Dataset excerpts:
═══
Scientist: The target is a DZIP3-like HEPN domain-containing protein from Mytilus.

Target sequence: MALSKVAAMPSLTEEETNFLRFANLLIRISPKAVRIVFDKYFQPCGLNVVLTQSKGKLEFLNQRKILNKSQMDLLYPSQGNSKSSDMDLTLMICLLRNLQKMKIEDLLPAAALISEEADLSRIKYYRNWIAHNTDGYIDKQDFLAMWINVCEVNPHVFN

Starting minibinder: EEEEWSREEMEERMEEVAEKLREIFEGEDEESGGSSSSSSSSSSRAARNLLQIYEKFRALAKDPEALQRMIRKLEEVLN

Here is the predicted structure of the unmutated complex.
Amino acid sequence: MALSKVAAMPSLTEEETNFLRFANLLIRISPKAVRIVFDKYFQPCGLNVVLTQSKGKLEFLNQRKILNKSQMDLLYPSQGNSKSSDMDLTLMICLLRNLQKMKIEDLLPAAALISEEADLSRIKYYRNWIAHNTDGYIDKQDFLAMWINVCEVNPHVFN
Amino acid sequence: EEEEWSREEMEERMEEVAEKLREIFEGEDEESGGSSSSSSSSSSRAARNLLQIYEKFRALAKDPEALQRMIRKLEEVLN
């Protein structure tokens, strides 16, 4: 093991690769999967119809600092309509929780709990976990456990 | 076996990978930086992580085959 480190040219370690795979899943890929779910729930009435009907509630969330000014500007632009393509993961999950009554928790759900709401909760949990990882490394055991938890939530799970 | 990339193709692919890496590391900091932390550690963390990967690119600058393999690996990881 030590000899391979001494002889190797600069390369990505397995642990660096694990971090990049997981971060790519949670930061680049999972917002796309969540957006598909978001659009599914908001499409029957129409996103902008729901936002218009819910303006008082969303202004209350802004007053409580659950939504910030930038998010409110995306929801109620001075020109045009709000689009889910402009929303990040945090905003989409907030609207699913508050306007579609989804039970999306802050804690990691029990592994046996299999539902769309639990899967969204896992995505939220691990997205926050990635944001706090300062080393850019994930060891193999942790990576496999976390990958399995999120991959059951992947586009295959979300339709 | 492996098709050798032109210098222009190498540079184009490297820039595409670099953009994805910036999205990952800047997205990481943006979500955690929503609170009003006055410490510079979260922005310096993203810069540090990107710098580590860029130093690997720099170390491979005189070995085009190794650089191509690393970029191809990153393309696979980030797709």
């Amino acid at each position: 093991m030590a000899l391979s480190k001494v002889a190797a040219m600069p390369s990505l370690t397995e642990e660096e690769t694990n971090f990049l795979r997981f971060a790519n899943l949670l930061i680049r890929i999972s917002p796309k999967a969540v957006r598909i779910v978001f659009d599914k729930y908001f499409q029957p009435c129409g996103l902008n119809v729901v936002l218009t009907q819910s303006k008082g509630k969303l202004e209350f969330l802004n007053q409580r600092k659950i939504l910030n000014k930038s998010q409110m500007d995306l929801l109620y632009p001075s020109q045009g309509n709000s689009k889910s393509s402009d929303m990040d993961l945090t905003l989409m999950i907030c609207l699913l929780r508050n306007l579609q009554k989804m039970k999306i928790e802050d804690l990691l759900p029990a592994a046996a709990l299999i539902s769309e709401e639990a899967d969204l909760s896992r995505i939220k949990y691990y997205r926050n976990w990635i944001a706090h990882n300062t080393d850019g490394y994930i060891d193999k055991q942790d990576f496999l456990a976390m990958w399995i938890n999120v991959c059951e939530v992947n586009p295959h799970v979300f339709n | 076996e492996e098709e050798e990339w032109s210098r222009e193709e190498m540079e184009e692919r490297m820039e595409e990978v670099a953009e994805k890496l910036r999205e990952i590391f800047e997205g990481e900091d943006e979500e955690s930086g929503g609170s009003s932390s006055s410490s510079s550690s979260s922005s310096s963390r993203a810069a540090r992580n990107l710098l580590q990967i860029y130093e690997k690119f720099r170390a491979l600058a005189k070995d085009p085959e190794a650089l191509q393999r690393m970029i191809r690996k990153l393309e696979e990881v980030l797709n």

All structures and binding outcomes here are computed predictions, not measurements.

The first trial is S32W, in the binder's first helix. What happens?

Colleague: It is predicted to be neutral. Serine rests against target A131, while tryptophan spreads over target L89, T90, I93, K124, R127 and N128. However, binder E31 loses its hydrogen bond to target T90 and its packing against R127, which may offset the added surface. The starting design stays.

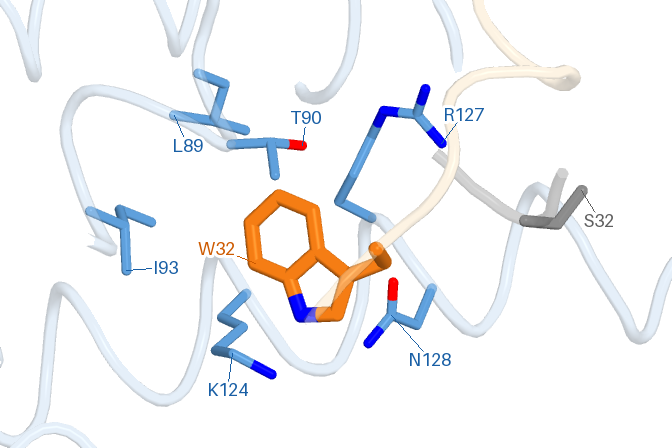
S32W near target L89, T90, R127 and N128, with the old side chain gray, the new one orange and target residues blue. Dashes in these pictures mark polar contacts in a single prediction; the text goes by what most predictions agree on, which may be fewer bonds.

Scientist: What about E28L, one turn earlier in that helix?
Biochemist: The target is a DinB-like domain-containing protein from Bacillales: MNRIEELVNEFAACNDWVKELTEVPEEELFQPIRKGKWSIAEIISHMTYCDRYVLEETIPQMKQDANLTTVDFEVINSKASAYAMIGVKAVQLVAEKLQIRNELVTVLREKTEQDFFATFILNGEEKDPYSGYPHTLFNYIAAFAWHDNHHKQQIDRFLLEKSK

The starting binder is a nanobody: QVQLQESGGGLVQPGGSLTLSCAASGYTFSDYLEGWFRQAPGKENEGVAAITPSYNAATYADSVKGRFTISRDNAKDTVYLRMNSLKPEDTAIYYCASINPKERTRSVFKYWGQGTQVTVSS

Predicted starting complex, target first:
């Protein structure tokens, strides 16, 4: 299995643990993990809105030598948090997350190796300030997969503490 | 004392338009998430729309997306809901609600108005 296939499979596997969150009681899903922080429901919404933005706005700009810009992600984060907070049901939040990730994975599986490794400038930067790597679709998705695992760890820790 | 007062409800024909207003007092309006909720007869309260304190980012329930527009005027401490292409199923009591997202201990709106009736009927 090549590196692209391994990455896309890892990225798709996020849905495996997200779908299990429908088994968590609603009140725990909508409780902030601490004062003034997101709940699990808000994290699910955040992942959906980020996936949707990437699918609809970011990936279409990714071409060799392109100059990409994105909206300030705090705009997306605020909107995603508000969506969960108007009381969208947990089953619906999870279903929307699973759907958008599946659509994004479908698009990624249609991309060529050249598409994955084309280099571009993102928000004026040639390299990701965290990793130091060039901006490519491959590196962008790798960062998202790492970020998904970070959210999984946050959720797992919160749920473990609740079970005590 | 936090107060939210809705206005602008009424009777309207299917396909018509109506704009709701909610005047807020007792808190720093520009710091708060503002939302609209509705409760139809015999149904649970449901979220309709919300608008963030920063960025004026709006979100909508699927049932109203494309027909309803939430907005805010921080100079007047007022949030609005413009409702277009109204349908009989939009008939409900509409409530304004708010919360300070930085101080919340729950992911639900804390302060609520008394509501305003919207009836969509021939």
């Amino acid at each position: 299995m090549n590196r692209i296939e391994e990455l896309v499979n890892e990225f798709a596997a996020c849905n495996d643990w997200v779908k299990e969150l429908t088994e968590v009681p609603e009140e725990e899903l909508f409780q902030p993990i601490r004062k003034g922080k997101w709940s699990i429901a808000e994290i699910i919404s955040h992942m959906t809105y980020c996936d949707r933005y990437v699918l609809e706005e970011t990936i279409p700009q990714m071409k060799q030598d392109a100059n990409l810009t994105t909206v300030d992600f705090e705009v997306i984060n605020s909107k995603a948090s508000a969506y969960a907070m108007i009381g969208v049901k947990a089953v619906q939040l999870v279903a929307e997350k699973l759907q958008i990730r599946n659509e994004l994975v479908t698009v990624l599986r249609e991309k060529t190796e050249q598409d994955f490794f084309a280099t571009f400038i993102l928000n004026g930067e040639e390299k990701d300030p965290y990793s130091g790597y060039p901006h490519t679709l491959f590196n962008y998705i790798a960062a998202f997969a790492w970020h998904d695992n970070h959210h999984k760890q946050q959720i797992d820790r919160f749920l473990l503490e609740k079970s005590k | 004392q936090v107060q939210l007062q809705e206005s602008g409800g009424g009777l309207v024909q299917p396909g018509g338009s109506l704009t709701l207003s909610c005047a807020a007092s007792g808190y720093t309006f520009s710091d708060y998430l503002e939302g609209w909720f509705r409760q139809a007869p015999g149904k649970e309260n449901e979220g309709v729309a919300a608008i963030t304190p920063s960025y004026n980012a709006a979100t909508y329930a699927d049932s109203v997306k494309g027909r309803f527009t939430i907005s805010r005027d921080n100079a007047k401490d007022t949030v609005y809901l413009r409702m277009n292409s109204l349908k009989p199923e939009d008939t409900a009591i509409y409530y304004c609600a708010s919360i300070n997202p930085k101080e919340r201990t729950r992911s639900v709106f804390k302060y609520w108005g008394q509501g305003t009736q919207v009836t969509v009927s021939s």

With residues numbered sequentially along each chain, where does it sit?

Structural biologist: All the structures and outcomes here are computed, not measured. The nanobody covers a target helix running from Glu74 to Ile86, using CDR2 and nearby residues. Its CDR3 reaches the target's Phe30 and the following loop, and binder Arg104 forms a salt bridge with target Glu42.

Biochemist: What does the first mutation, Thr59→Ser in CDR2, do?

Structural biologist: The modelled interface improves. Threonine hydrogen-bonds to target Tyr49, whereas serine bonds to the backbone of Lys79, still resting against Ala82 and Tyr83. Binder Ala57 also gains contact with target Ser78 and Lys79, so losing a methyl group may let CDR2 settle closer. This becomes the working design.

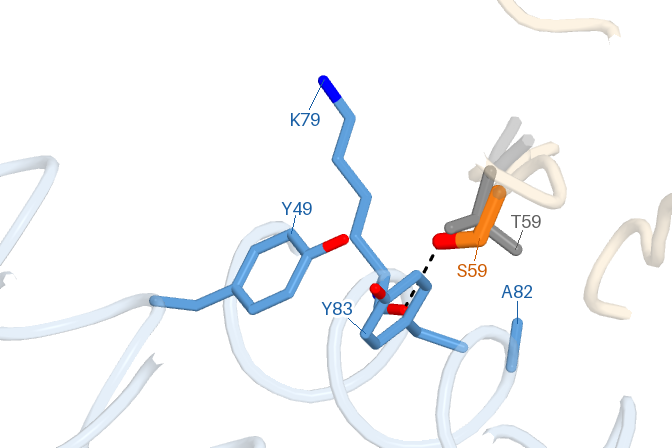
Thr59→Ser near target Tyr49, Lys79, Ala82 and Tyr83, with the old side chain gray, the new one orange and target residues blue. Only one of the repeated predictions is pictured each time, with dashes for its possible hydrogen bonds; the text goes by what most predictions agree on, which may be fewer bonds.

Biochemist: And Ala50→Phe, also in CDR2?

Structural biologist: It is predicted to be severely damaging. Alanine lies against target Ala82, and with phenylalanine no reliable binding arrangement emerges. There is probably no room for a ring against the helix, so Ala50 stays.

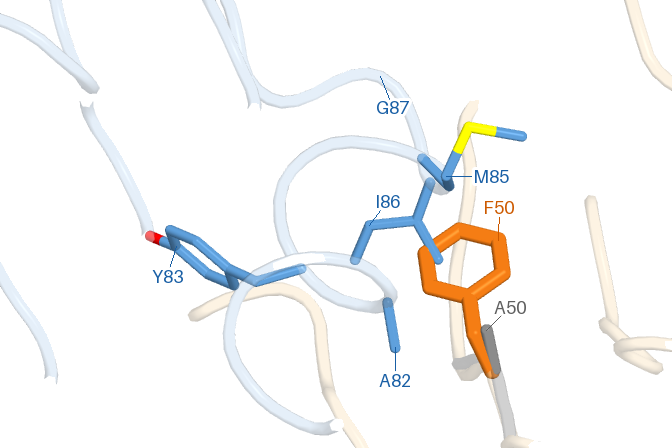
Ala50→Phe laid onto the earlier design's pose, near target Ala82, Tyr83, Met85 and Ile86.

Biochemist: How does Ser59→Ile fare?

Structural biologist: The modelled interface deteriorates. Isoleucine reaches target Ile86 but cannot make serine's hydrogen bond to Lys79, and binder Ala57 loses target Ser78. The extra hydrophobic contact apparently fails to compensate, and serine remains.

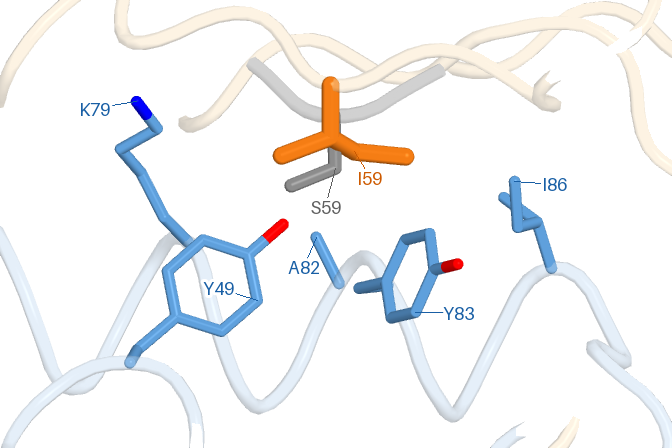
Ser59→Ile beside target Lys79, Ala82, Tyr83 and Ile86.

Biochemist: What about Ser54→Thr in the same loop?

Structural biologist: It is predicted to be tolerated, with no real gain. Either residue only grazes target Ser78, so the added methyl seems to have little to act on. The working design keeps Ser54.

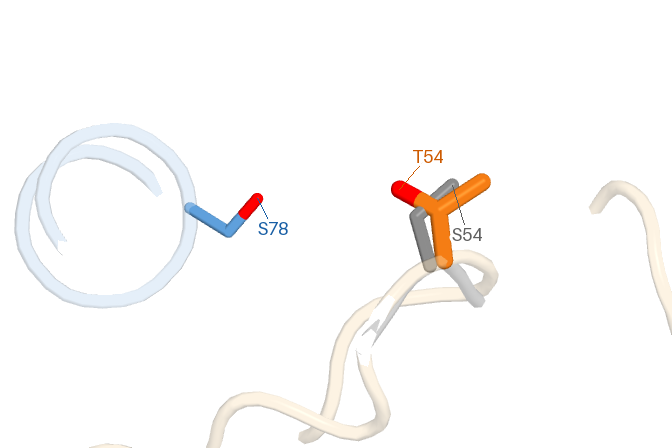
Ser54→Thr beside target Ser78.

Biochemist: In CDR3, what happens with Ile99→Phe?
═══
-- EXERCISE PROMPT --
All lines with the word "MALSKVAAMPSLTEEETNFLRFANLLIRISPKAVRIVFDKYFQPCGLNVVLTQSKGKLEFLNQRKILNKSQMDLLYPSQGNSKSSDMDLTLMICLLRNLQKMKIEDLLPAAALISEEADLSRIKYYRNWIAHNTDGYIDKQDFLAMWINVCEVNPHVFN" are needed; pull them from the entries and copy each.

-- REPLY TO THE EXERCISE --
Target sequence: MALSKVAAMPSLTEEETNFLRFANLLIRISPKAVRIVFDKYFQPCGLNVVLTQSKGKLEFLNQRKILNKSQMDLLYPSQGNSKSSDMDLTLMICLLRNLQKMKIEDLLPAAALISEEADLSRIKYYRNWIAHNTDGYIDKQDFLAMWINVCEVNPHVFN
Amino acid sequence: MALSKVAAMPSLTEEETNFLRFANLLIRISPKAVRIVFDKYFQPCGLNVVLTQSKGKLEFLNQRKILNKSQMDLLYPSQGNSKSSDMDLTLMICLLRNLQKMKIEDLLPAAALISEEADLSRIKYYRNWIAHNTDGYIDKQDFLAMWINVCEVNPHVFN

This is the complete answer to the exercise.